TEDx is a micro community that organises a TED-style event celebrating locally-driven ideas. TED has been around since 1984 and began as a conference for Technology, Entertainment and Design. Today, the non-profit global organisation covers almost all topics in more than 100 languages in short powerful talks.
I was part of the communications team for TEDxBrixton and this included researching, writing and editing all blog content- as well as developing an online content strategy for the entire social media division. The goal was to create content that would attract our audience to purchase tickets ahead of our event as well as give readers a light insight into the event theme. I successfully developed a content strategy which communicated strategic information about our event and speakers as well as national and international topics relating to TEDx. The successful execution of this content strategy enabled us to sell over 600 tickets in under a week – completely selling out our show.
This article was written to engage with aspiring TEDxBrixton speakers.
By Bridget Antwi
Whether you’re a master of ceremonies or suffer acute glossophobia, good public speaking skills can take years to develop. Bad preparation, not enough practice, too much waffle or too much information are among the biggest mistakes you can make during a public presentation.
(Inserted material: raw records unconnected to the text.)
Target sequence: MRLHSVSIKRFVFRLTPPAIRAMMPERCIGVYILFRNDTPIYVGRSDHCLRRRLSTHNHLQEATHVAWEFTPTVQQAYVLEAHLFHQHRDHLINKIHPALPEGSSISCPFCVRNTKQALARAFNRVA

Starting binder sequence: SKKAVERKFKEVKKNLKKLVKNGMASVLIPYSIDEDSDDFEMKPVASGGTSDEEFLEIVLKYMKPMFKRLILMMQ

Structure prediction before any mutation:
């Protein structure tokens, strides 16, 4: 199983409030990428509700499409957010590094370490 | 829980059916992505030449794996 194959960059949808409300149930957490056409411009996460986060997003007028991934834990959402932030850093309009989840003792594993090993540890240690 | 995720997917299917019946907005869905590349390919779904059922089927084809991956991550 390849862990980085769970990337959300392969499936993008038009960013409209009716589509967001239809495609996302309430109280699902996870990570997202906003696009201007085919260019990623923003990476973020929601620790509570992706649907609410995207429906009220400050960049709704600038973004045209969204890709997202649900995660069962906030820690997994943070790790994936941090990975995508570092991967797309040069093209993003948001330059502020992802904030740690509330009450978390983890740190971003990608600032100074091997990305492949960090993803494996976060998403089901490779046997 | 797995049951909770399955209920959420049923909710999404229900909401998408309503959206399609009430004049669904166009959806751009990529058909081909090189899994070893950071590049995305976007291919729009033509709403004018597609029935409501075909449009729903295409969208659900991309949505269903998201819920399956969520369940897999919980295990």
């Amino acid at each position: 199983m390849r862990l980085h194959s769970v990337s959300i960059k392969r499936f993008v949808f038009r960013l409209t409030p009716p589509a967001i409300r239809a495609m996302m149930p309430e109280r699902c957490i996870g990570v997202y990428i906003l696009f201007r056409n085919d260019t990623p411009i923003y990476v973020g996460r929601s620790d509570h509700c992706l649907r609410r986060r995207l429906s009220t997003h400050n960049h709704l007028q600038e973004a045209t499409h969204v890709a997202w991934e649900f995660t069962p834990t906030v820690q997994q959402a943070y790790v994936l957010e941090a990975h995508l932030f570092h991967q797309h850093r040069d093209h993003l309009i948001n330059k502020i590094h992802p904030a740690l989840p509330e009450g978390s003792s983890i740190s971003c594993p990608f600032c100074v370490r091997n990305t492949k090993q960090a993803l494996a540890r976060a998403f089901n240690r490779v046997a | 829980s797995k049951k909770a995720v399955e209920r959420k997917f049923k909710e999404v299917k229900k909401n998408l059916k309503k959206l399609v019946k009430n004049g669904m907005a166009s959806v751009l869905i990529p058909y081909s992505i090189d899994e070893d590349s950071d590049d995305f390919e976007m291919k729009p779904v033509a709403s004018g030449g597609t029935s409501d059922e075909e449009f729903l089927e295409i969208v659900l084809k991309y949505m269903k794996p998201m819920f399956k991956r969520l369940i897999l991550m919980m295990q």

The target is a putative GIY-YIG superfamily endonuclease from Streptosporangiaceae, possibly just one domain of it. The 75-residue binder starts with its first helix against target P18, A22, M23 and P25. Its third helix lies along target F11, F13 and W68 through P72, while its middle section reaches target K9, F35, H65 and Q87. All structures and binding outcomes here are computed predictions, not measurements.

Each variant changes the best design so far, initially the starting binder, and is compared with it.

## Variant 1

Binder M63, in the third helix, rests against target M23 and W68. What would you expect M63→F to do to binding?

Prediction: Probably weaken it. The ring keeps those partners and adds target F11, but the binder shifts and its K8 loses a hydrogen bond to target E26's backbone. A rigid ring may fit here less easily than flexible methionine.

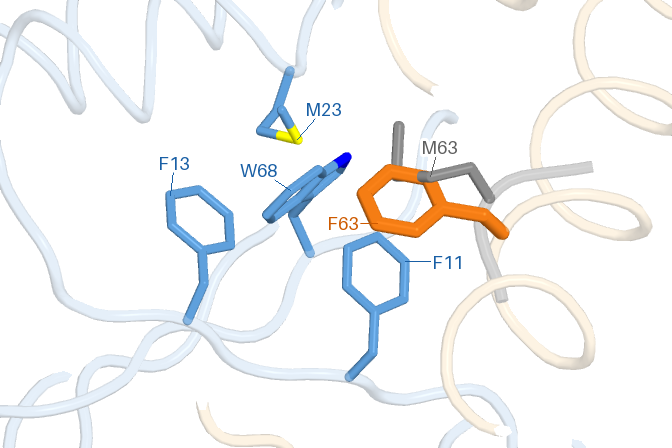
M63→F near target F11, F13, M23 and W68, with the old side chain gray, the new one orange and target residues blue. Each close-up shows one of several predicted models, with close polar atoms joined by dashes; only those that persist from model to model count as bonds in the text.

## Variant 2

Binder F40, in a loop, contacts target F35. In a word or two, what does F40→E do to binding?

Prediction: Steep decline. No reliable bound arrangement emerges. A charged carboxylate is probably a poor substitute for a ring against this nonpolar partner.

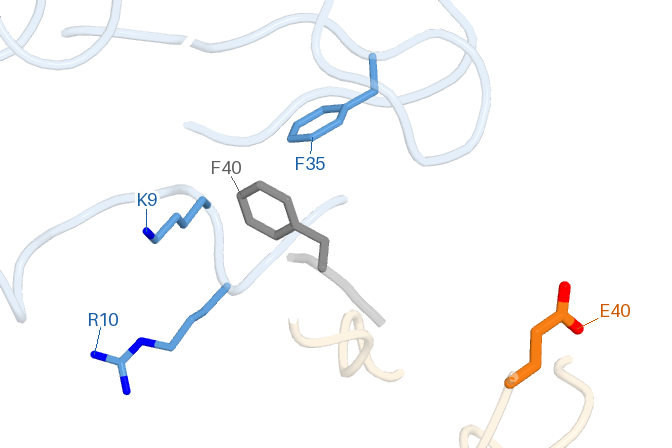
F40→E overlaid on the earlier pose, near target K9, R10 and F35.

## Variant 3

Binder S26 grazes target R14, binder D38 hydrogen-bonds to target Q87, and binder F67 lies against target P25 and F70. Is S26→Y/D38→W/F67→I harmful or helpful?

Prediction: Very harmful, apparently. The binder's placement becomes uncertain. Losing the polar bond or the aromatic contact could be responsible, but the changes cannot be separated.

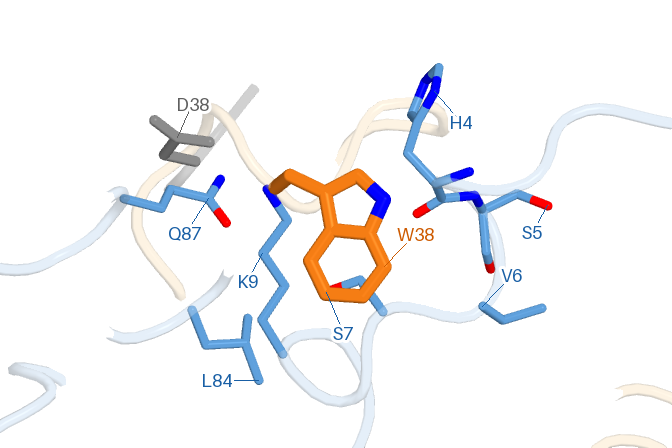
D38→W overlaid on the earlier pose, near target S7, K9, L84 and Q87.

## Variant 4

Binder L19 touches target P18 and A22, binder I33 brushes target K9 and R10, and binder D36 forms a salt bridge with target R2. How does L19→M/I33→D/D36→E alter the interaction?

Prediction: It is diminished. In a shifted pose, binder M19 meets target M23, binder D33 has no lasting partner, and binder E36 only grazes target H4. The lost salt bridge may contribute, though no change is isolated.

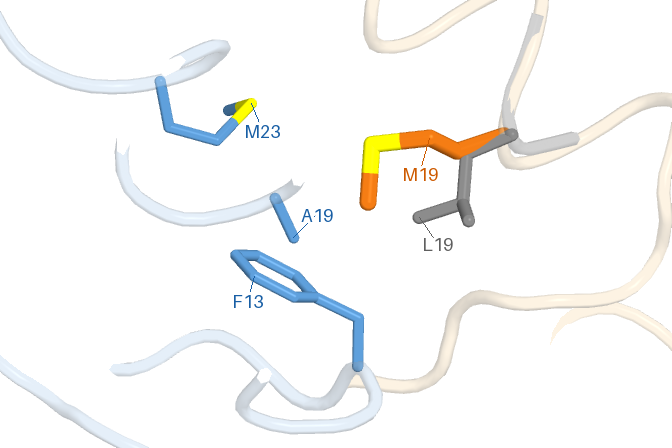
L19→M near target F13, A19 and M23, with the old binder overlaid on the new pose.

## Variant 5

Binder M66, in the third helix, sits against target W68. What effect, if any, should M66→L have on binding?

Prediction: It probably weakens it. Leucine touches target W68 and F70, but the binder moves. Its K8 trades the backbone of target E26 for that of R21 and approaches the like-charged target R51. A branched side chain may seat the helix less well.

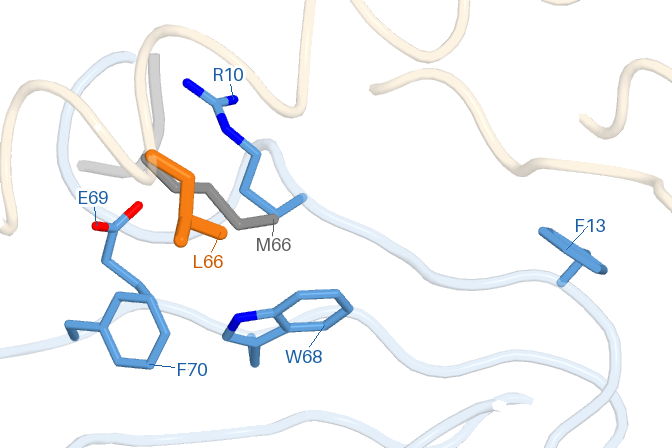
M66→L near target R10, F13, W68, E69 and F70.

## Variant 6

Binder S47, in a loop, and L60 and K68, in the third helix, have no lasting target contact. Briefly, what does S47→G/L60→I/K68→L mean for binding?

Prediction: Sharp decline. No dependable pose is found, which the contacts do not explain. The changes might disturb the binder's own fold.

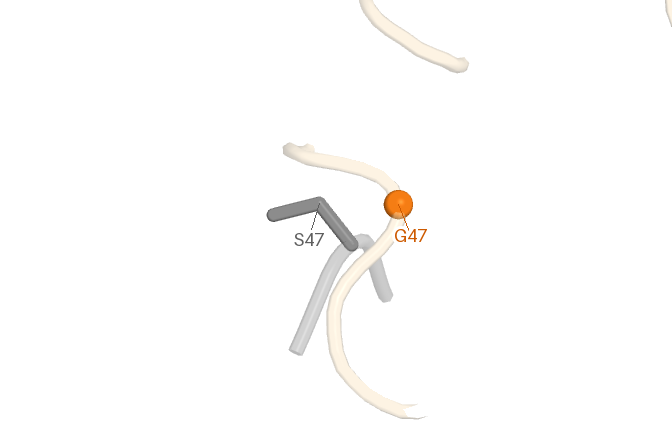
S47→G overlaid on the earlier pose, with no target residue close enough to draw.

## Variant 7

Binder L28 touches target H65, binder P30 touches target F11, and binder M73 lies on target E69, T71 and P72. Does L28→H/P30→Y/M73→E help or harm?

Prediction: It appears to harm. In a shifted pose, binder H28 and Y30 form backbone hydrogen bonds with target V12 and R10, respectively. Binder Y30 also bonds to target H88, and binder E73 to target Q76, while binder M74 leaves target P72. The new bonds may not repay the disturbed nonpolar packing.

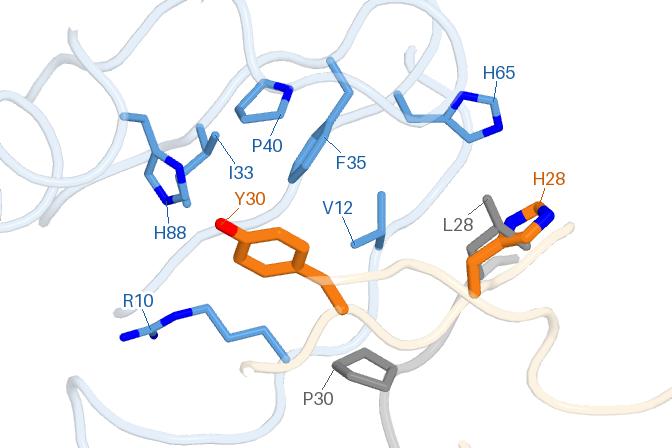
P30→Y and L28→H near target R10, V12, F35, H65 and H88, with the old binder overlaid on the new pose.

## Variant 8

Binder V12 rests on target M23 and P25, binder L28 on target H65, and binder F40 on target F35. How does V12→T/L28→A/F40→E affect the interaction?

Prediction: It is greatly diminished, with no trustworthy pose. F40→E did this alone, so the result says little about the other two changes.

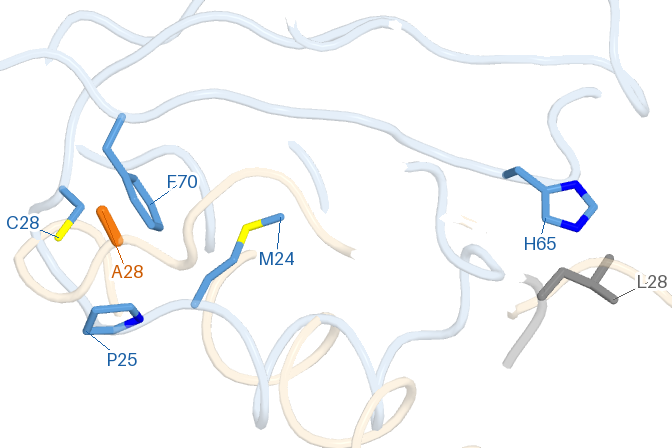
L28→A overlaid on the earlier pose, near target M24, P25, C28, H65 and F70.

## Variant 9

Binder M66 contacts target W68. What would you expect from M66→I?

We’ve had the opportunity of introducing some absolutely inspirational speakers who have left the TEDxBrixton crowd pumped and full of motivation.
So we’ve decided to compile a list of tips to help you prepare, practice and hone your own public speaking skills!
Tell the right story for your audience:
We’ve observed that the art of storytelling is important in all good presentations. Research your audience prior to the event to build awareness of their expectations. Make sure to choose a topic that will resonate with them.
Lead with your best material
: We all know the saying ‘you don’t get a second chance at a first impression’ so make an entrance. Open with an attention-grabbing line. Paulette Randall, a previous TEDxBrixton speaker opened her talk in 2013 with the lines: “I’m probably the most famous writer, director, producer, female, British, Jamaican, director…that you’ve never heard of!!” This had the audience in laughs from the offset.
Practice your presentation:
Why not do a dry run of your presentation to friends or family? Video yourself, record your voice and make sure to time yourself. Caroline Goyder, a voice coach who featured in last year’s conference, suggests that the best way to practice your vocal projection prior to a presentation is to sing. “Sing somewhere every day. Sing in the shower, sing in the car. Sing on the tube if you feel brave. Singing is the way to a great voice.”
Bring the energy:
“Confidence” and “displaying passion” of your subject are among the key elements to bringing energy to your audience according to past TEDxBrixton speakers Solomon Smith and Mahamed Hashi from The Soup Kitchen in Brixton. “Walk around [on stage] and look into the crowd. If you’re nervous, avoid specific eye contact as this tends to be rather disconcerting”.
Include a call to action:
End your presentation with a call-to-action. After you’ve inspired, motivated and educated your audience, you may want to encourage them to take steps to further their knowledge of the subject matter. Common actions include visiting a website or making a change of some sort.
It’s understandable to want to replicate the actions of a speaker you admire – but the more you act like yourself, the more confidence you’ll ooze and this is the most comfortable way to connect to your audience. You don’t have to tell jokes. Remember your audience are more interested in your content than a performance.